Podemos ser inspirados por Artaud. Podemos ser desollados, cambiados por
Artaud, pero no hay manera de aplicar el pensamiento de Artaud. Incluso en los
dominios del teatro, donde la presencia de Artaud pudo ser vertida en un
programa y una teoría, la labor de aquellos directores que más se han
beneficiado con sus ideas muestra que no hay una manera de aprovechar a Artaud
que le sea fiel. Ni siquiera el mismo Artaud encontró una manera; a todas
luces, sus propias producciones teatrales estuvieron muy lejos del nivel de sus
ideas. Y para todos aquellos sin conexión con el teatro -principalmente los de
ideas anarquistas, para quienes Artaud ha sido de especial importancia- la
experiencia de su obra sigue siendo profundamente privada. Para nosotros,
Artaud es alguien que realizó un viaje espiritual: un chamán. Sería presuntuoso
reducir la geografía del viaje de Artaud a lo que puede ser colonizado. Su
autoridad se encuentra en las partes que no aportan al lector nada más que una
intensa incomodidad de la imaginación.
Cerrar la
brecha entre arte y vida destruye al arte y, al mismo tiempo, lo universaliza.
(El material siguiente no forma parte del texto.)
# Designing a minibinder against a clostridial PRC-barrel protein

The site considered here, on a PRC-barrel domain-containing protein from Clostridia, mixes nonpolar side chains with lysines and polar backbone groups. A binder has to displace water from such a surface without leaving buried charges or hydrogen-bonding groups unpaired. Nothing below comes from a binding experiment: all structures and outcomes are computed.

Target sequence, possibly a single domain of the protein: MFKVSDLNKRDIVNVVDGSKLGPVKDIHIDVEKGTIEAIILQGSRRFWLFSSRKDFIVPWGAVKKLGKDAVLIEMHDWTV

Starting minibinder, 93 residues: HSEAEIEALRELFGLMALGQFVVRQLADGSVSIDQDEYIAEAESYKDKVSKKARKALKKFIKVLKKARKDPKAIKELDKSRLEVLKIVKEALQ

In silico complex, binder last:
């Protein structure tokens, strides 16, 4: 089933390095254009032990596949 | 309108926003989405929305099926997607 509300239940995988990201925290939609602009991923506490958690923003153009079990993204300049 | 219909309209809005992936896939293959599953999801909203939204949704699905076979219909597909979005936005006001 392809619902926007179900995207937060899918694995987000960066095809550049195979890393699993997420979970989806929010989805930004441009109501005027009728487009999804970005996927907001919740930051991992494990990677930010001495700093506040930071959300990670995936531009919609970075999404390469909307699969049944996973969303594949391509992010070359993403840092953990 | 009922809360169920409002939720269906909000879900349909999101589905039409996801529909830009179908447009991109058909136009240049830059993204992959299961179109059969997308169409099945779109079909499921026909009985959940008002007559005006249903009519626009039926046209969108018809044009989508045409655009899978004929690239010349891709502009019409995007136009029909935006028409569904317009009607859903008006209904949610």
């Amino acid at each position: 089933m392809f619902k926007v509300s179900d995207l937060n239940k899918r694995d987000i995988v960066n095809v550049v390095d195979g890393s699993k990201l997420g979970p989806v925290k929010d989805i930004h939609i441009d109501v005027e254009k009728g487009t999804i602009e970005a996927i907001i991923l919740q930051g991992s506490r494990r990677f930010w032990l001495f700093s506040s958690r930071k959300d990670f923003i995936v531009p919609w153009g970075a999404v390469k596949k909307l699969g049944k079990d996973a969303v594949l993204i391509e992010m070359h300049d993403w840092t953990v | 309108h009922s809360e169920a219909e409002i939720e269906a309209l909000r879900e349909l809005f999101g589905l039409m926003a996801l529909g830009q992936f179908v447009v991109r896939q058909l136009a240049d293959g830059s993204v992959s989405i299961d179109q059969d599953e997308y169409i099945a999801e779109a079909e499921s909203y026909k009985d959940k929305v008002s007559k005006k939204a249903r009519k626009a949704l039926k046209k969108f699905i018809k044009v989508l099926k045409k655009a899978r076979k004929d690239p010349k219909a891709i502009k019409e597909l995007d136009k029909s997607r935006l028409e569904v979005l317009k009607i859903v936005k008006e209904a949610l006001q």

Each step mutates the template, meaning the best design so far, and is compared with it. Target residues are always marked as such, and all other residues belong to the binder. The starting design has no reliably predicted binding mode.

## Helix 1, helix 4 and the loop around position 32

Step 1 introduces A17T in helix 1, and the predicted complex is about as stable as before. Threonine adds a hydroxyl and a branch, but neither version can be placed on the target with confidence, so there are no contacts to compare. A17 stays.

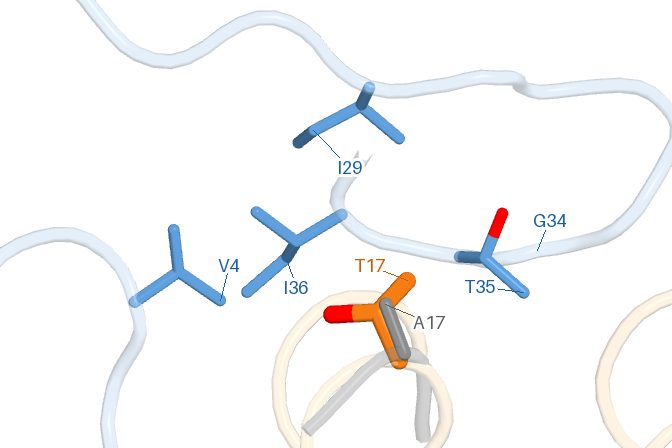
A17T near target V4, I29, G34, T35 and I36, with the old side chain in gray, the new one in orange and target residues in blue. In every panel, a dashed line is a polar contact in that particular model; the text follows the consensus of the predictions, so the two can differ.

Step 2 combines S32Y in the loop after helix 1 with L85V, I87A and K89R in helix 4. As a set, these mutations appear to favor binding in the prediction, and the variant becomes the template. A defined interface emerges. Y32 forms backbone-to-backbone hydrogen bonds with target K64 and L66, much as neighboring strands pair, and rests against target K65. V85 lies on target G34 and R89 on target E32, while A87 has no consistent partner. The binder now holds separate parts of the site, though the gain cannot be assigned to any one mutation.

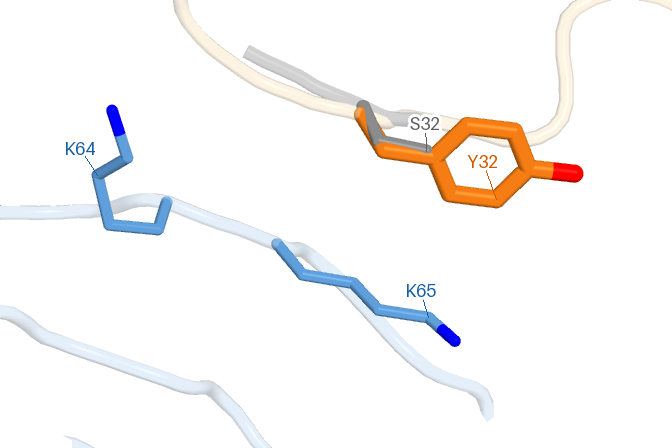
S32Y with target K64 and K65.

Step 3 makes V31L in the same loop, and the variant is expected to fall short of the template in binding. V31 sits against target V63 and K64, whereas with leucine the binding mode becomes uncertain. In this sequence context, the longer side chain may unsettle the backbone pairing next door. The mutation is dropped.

En el manifiesto que Artaud escribió para el Teatro Alfred Jarry, que él mismo
fundó en 1926, saluda “la mala fama que, sucesivamente, todas las formas del
arte están adquiriendo”. Para Artaud, insultar al arte (como insultar al
público) es un intento de impedir la corrupción del arte, la trivialización del
sufrimiento. Su deleite puede ser una pose, pero sería inconsecuente para él
lamentar ese estado de cosas. Una vez que la norma principal del arte consiste
en su imbricación con la vida (es decir, con todo, incluso con las demás
artes), la existencia de formas de arte separadas deja de ser defendible.
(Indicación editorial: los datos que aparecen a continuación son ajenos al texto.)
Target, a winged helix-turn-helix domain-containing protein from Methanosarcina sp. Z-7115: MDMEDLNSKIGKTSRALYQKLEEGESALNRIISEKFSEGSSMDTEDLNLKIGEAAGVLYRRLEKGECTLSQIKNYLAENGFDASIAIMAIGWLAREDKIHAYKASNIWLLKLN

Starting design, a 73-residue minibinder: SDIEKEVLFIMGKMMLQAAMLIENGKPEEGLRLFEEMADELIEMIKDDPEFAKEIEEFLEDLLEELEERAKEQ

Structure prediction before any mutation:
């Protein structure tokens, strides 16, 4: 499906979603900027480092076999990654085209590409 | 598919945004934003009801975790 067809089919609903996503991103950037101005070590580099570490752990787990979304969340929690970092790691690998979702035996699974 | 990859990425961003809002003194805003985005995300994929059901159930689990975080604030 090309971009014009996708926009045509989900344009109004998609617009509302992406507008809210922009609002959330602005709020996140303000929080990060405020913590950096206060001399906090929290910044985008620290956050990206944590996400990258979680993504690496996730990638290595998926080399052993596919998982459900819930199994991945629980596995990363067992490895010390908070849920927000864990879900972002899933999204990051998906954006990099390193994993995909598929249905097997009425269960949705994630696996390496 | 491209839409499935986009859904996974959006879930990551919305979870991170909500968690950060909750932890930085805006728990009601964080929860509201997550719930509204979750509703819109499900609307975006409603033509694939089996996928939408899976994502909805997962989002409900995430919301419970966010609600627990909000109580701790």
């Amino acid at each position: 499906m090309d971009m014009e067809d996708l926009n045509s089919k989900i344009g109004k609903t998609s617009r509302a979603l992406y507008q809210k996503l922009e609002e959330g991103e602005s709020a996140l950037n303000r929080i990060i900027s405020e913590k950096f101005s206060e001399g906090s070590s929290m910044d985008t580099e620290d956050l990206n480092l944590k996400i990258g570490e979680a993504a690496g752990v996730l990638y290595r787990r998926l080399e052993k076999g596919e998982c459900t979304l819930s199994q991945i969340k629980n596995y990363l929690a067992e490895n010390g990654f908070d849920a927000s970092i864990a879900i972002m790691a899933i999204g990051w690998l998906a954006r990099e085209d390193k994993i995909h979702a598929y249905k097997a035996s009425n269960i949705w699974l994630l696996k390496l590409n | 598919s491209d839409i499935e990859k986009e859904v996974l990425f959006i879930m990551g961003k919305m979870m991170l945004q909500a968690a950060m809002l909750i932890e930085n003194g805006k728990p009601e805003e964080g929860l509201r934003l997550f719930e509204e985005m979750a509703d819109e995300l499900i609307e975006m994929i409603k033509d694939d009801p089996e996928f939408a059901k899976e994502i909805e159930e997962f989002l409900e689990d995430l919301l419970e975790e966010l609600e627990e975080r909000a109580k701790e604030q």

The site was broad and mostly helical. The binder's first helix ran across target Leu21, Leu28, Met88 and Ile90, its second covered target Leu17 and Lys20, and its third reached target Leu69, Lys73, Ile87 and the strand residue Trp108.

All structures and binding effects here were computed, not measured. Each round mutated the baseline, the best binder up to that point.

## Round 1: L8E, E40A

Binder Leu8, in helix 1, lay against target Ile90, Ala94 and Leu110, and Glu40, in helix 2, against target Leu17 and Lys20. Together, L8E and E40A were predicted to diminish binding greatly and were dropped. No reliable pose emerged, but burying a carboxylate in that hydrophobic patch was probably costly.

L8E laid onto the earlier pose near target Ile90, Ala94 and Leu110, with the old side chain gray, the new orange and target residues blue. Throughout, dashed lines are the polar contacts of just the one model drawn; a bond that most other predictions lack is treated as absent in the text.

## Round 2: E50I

Supone que un teatro liberado libera. Al desahogar pasiones extremas y
pesadillas culturales, el teatro las exorciza.
Todo arte
que exprese un descontento radical y tienda a quebrantar las complacencias del
sentimiento se arriesga a ser desarmado, neutralizado, vaciado de su poder de
perturbar al ser admirado, al ser (o parecer ser) demasiado bien comprendido,
al volverse pertinente. La mayoría de los temas en un tiempo exóticos de la
obra de Artaud se han vuelto en el último decenio sonoramente trillados: la
sabiduría (o su falta) que se encuentra en las drogas, las religiones orientales,
la magia, la vida de los indios norteamericanos, el lenguaje del cuerpo, el
viaje a la locura, la revuelta contra la literatura y el prestigio beligerante
de las artes no verbales, la apreciación de la esquizofrenia, el uso del arte
como violencia contra el público, la necesidad de la obscenidad. Durante los
años ‘20 Artaud tuvo todas las preferencias (salvo el entusiasmo por los
cómics, la ciencia ficción y el marxismo) que habrían de destacarse en la
contracultura norteamericana de los ‘60, y lo que estaba leyendo en aquella
década (el “Libro tibetano de los muertos”, libros sobre misticismo,
psiquiatría, antropología, tarot, astrología, yoga, acupuntura) es como una
antología profética de la literatura que recientemente ha salido a la
superficie como lectura popular entre los jóvenes de vanguardia. Pero la
relevancia actual de Artaud puede ser tan engañosa como la oscuridad en que ha
permanecido su obra hasta ahora.
Desconocido
por todos hace diez años, a excepción de un pequeño círculo de admiradores, Artaud
es hoy un clásico. Es un ejemplo de clásico por la fuerza, un autor a quien la
cultura trata de asimilar pero que sigue siendo profundamente indigerible. Uno
de los usos de la respetabilidad literaria de nuestra época -y parte importante
de la compleja carrera del modernismo literario- consiste en hacer aceptable a
un autor escandaloso, esencialmente prohibido, para convertirlo en un clásico
gracias a las cosas interesantes que pueden decirse acerca de la obra que
apenas tocan (quizá hasta ocultan) la naturaleza verdadera de la obra en sí,
que puede ser, entre otras cosas, extremadamente aburrida o moralmente
monstruosa o terriblemente dolorosa de leer. Ciertos autores se vuelven
clásicos literarios o intelectuales porque no se les lee, ya que, en cierta
manera intrínseca, son ilegibles. Sade, Artaud y Wilhelm Reich pertenecen a
este grupo: autores que fueron encarcelados o encerrados en manicomios porque
gritaban, porque estaban fuera de todo dominio; autores inmoderados,
obsesionados, estridentes, que se repiten una y otra vez, que resulta
provechoso citar y leer de ellos pequeños trozos, pero que abruman y agotan si
se les lee en grandes cantidades.
Como Sade
y Reich, Artaud es pertinente y comprensible, un monumento cultural, siempre
que nos refiramos principalmente a sus ideas sin leer gran parte de su obra.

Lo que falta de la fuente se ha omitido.